___ PROVIDED RECORDS ___
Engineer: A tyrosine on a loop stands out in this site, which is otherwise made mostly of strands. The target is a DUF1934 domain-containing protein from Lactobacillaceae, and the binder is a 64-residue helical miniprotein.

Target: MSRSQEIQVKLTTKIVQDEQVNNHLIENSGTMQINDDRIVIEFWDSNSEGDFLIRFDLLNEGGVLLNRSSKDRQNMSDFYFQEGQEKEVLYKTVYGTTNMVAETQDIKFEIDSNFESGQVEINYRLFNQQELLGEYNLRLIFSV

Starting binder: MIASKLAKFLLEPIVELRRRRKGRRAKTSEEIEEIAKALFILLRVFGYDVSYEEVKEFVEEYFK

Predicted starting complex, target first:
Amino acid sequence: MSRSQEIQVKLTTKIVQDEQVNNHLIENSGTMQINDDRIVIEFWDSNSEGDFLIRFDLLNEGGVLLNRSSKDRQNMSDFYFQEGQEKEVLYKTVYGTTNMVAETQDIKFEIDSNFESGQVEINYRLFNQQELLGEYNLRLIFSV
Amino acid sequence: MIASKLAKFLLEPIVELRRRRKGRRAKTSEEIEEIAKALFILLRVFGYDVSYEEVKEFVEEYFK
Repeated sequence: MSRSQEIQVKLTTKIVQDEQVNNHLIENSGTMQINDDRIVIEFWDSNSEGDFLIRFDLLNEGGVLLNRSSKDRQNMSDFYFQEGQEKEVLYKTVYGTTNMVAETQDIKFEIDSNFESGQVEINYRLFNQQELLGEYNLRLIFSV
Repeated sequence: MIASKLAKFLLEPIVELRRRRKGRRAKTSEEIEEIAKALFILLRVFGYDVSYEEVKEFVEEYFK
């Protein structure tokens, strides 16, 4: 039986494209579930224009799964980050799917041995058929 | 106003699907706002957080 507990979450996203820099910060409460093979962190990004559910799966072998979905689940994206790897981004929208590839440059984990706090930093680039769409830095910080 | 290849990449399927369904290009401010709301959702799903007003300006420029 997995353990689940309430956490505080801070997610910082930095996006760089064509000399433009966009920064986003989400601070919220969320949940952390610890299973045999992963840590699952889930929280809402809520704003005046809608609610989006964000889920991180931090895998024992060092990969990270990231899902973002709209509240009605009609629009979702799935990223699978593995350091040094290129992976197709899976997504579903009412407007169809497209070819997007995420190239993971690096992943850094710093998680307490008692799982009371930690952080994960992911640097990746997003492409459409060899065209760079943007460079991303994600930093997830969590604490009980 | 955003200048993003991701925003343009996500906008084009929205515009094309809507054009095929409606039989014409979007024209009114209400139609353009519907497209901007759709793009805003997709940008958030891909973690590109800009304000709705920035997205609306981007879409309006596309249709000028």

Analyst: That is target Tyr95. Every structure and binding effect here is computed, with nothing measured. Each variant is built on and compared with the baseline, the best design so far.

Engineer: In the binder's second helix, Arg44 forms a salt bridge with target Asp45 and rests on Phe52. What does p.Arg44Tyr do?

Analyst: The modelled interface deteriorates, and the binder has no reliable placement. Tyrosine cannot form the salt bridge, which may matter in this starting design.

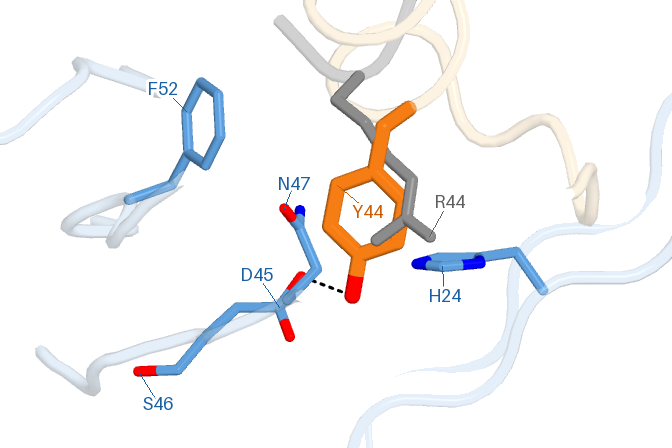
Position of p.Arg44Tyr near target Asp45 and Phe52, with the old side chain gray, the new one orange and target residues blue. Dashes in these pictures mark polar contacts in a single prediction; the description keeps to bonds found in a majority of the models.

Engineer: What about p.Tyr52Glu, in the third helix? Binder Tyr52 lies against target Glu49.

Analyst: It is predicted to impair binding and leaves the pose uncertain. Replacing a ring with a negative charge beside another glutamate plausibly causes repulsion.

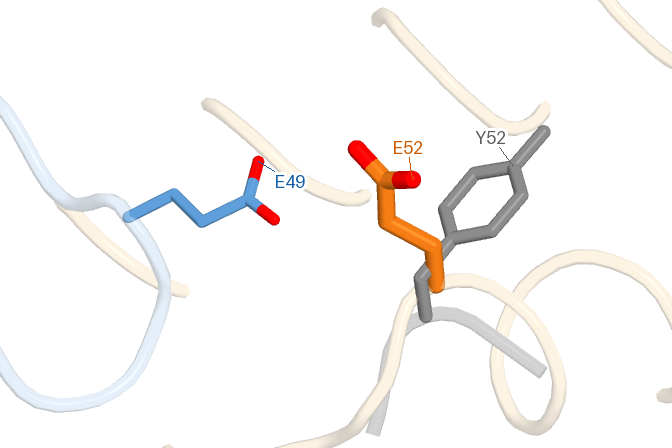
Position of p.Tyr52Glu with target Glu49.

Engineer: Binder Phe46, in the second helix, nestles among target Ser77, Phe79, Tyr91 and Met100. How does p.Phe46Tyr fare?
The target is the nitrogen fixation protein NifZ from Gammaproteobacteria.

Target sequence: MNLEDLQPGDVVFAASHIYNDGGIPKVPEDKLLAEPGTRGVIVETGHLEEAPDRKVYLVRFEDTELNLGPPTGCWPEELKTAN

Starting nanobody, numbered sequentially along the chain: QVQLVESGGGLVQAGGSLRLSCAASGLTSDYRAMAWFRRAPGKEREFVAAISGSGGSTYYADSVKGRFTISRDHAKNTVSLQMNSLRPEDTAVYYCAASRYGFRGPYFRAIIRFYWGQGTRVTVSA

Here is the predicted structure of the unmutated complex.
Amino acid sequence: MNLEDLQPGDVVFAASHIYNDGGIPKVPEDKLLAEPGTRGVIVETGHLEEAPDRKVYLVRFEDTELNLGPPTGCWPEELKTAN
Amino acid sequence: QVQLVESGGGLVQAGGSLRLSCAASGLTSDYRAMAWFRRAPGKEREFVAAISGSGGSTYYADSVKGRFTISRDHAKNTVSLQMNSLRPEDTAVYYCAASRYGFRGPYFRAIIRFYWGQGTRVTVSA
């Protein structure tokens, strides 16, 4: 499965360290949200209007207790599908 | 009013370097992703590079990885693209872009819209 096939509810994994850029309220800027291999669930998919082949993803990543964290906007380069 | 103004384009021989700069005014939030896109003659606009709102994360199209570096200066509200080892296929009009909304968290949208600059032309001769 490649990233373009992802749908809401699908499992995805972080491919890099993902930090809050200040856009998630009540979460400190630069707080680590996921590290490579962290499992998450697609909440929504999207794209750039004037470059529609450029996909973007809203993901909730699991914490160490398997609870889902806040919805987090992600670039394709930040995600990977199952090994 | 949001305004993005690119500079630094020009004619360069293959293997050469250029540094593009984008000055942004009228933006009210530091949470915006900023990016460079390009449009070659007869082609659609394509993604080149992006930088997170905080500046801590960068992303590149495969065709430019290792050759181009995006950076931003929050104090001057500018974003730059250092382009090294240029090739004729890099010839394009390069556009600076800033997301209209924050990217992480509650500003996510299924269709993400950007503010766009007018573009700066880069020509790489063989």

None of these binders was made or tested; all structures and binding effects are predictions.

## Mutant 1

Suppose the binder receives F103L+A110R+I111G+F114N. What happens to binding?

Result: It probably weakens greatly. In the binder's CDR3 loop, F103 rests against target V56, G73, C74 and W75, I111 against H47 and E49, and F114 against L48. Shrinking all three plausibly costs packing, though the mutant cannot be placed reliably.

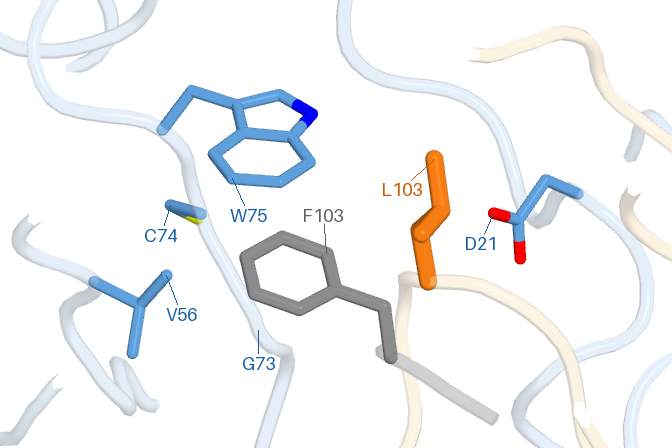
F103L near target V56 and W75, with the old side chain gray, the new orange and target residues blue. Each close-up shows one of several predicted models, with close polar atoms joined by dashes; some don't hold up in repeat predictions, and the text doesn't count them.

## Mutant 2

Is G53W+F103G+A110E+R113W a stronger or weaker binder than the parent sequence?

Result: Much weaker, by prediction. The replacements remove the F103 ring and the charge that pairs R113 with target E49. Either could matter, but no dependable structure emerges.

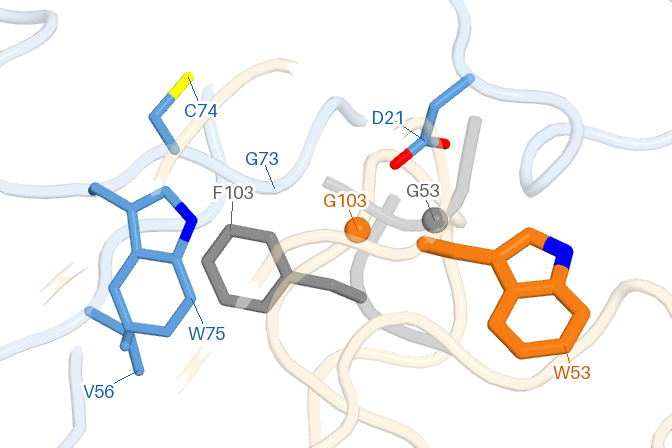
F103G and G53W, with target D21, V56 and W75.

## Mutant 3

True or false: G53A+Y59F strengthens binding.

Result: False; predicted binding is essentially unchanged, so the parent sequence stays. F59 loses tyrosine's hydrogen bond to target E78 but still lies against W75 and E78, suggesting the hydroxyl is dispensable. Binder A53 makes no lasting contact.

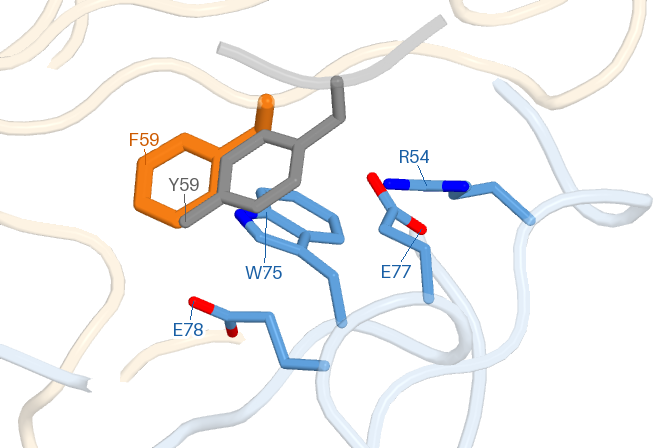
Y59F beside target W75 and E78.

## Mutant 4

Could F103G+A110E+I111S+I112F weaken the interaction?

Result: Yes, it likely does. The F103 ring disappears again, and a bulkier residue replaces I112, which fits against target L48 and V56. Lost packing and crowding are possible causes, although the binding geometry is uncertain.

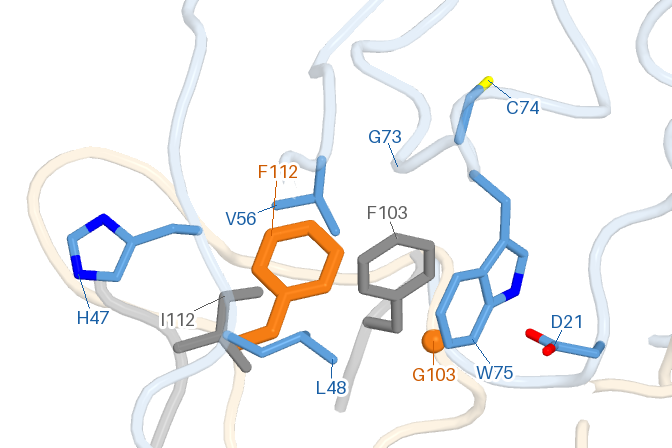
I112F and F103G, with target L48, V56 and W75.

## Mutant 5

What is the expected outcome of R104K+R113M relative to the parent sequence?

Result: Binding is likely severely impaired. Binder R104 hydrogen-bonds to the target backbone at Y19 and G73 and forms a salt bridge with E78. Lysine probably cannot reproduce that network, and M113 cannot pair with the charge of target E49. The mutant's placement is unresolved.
___
### TASK ITEM
A faithful copy of each entry is required, and no picture may be carried into it.

### SOLUTION FOR THIS PROBLEM
Engineer: A tyrosine on a loop stands out in this site, which is otherwise made mostly of strands. The target is a DUF1934 domain-containing protein from Lactobacillaceae, and the binder is a 64-residue helical miniprotein.

Target: MSRSQEIQVKLTTKIVQDEQVNNHLIENSGTMQINDDRIVIEFWDSNSEGDFLIRFDLLNEGGVLLNRSSKDRQNMSDFYFQEGQEKEVLYKTVYGTTNMVAETQDIKFEIDSNFESGQVEINYRLFNQQELLGEYNLRLIFSV

Starting binder: MIASKLAKFLLEPIVELRRRRKGRRAKTSEEIEEIAKALFILLRVFGYDVSYEEVKEFVEEYFK

Predicted starting complex, target first:
Amino acid sequence: MSRSQEIQVKLTTKIVQDEQVNNHLIENSGTMQINDDRIVIEFWDSNSEGDFLIRFDLLNEGGVLLNRSSKDRQNMSDFYFQEGQEKEVLYKTVYGTTNMVAETQDIKFEIDSNFESGQVEINYRLFNQQELLGEYNLRLIFSV
Amino acid sequence: MIASKLAKFLLEPIVELRRRRKGRRAKTSEEIEEIAKALFILLRVFGYDVSYEEVKEFVEEYFK
Repeated sequence: MSRSQEIQVKLTTKIVQDEQVNNHLIENSGTMQINDDRIVIEFWDSNSEGDFLIRFDLLNEGGVLLNRSSKDRQNMSDFYFQEGQEKEVLYKTVYGTTNMVAETQDIKFEIDSNFESGQVEINYRLFNQQELLGEYNLRLIFSV
Repeated sequence: MIASKLAKFLLEPIVELRRRRKGRRAKTSEEIEEIAKALFILLRVFGYDVSYEEVKEFVEEYFK
């Protein structure tokens, strides 16, 4: 039986494209579930224009799964980050799917041995058929 | 106003699907706002957080 507990979450996203820099910060409460093979962190990004559910799966072998979905689940994206790897981004929208590839440059984990706090930093680039769409830095910080 | 290849990449399927369904290009401010709301959702799903007003300006420029 997995353990689940309430956490505080801070997610910082930095996006760089064509000399433009966009920064986003989400601070919220969320949940952390610890299973045999992963840590699952889930929280809402809520704003005046809608609610989006964000889920991180931090895998024992060092990969990270990231899902973002709209509240009605009609629009979702799935990223699978593995350091040094290129992976197709899976997504579903009412407007169809497209070819997007995420190239993971690096992943850094710093998680307490008692799982009371930690952080994960992911640097990746997003492409459409060899065209760079943007460079991303994600930093997830969590604490009980 | 955003200048993003991701925003343009996500906008084009929205515009094309809507054009095929409606039989014409979007024209009114209400139609353009519907497209901007759709793009805003997709940008958030891909973690590109800009304000709705920035997205609306981007879409309006596309249709000028």

Analyst: That is target Tyr95. Every structure and binding effect here is computed, with nothing measured. Each variant is built on and compared with the baseline, the best design so far.

Engineer: In the binder's second helix, Arg44 forms a salt bridge with target Asp45 and rests on Phe52. What does p.Arg44Tyr do?

Analyst: The modelled interface deteriorates, and the binder has no reliable placement. Tyrosine cannot form the salt bridge, which may matter in this starting design.

Position of p.Arg44Tyr near target Asp45 and Phe52, with the old side chain gray, the new one orange and target residues blue. Dashes in these pictures mark polar contacts in a single prediction; the description keeps to bonds found in a majority of the models.

Engineer: What about p.Tyr52Glu, in the third helix? Binder Tyr52 lies against target Glu49.

Analyst: It is predicted to impair binding and leaves the pose uncertain. Replacing a ring with a negative charge beside another glutamate plausibly causes repulsion.

Position of p.Tyr52Glu with target Glu49.

Engineer: Binder Phe46, in the second helix, nestles among target Ser77, Phe79, Tyr91 and Met100. How does p.Phe46Tyr fare?
The target is the nitrogen fixation protein NifZ from Gammaproteobacteria.

Target sequence: MNLEDLQPGDVVFAASHIYNDGGIPKVPEDKLLAEPGTRGVIVETGHLEEAPDRKVYLVRFEDTELNLGPPTGCWPEELKTAN

Starting nanobody, numbered sequentially along the chain: QVQLVESGGGLVQAGGSLRLSCAASGLTSDYRAMAWFRRAPGKEREFVAAISGSGGSTYYADSVKGRFTISRDHAKNTVSLQMNSLRPEDTAVYYCAASRYGFRGPYFRAIIRFYWGQGTRVTVSA

Here is the predicted structure of the unmutated complex.
Amino acid sequence: MNLEDLQPGDVVFAASHIYNDGGIPKVPEDKLLAEPGTRGVIVETGHLEEAPDRKVYLVRFEDTELNLGPPTGCWPEELKTAN
Amino acid sequence: QVQLVESGGGLVQAGGSLRLSCAASGLTSDYRAMAWFRRAPGKEREFVAAISGSGGSTYYADSVKGRFTISRDHAKNTVSLQMNSLRPEDTAVYYCAASRYGFRGPYFRAIIRFYWGQGTRVTVSA
């Protein structure tokens, strides 16, 4: 499965360290949200209007207790599908 | 009013370097992703590079990885693209872009819209 096939509810994994850029309220800027291999669930998919082949993803990543964290906007380069 | 103004384009021989700069005014939030896109003659606009709102994360199209570096200066509200080892296929009009909304968290949208600059032309001769 490649990233373009992802749908809401699908499992995805972080491919890099993902930090809050200040856009998630009540979460400190630069707080680590996921590290490579962290499992998450697609909440929504999207794209750039004037470059529609450029996909973007809203993901909730699991914490160490398997609870889902806040919805987090992600670039394709930040995600990977199952090994 | 949001305004993005690119500079630094020009004619360069293959293997050469250029540094593009984008000055942004009228933006009210530091949470915006900023990016460079390009449009070659007869082609659609394509993604080149992006930088997170905080500046801590960068992303590149495969065709430019290792050759181009995006950076931003929050104090001057500018974003730059250092382009090294240029090739004729890099010839394009390069556009600076800033997301209209924050990217992480509650500003996510299924269709993400950007503010766009007018573009700066880069020509790489063989």

None of these binders was made or tested; all structures and binding effects are predictions.

## Mutant 1

Suppose the binder receives F103L+A110R+I111G+F114N. What happens to binding?

Result: It probably weakens greatly. In the binder's CDR3 loop, F103 rests against target V56, G73, C74 and W75, I111 against H47 and E49, and F114 against L48. Shrinking all three plausibly costs packing, though the mutant cannot be placed reliably.

F103L near target V56 and W75, with the old side chain gray, the new orange and target residues blue. Each close-up shows one of several predicted models, with close polar atoms joined by dashes; some don't hold up in repeat predictions, and the text doesn't count them.

## Mutant 2

Is G53W+F103G+A110E+R113W a stronger or weaker binder than the parent sequence?

Result: Much weaker, by prediction. The replacements remove the F103 ring and the charge that pairs R113 with target E49. Either could matter, but no dependable structure emerges.

F103G and G53W, with target D21, V56 and W75.

## Mutant 3

True or false: G53A+Y59F strengthens binding.

Result: False; predicted binding is essentially unchanged, so the parent sequence stays. F59 loses tyrosine's hydrogen bond to target E78 but still lies against W75 and E78, suggesting the hydroxyl is dispensable. Binder A53 makes no lasting contact.

Y59F beside target W75 and E78.

## Mutant 4

Could F103G+A110E+I111S+I112F weaken the interaction?

Result: Yes, it likely does. The F103 ring disappears again, and a bulkier residue replaces I112, which fits against target L48 and V56. Lost packing and crowding are possible causes, although the binding geometry is uncertain.

I112F and F103G, with target L48, V56 and W75.

## Mutant 5

What is the expected outcome of R104K+R113M relative to the parent sequence?

Result: Binding is likely severely impaired. Binder R104 hydrogen-bonds to the target backbone at Y19 and G73 and forms a salt bridge with E78. Lysine probably cannot reproduce that network, and M113 cannot pair with the charge of target E49. The mutant's placement is unresolved.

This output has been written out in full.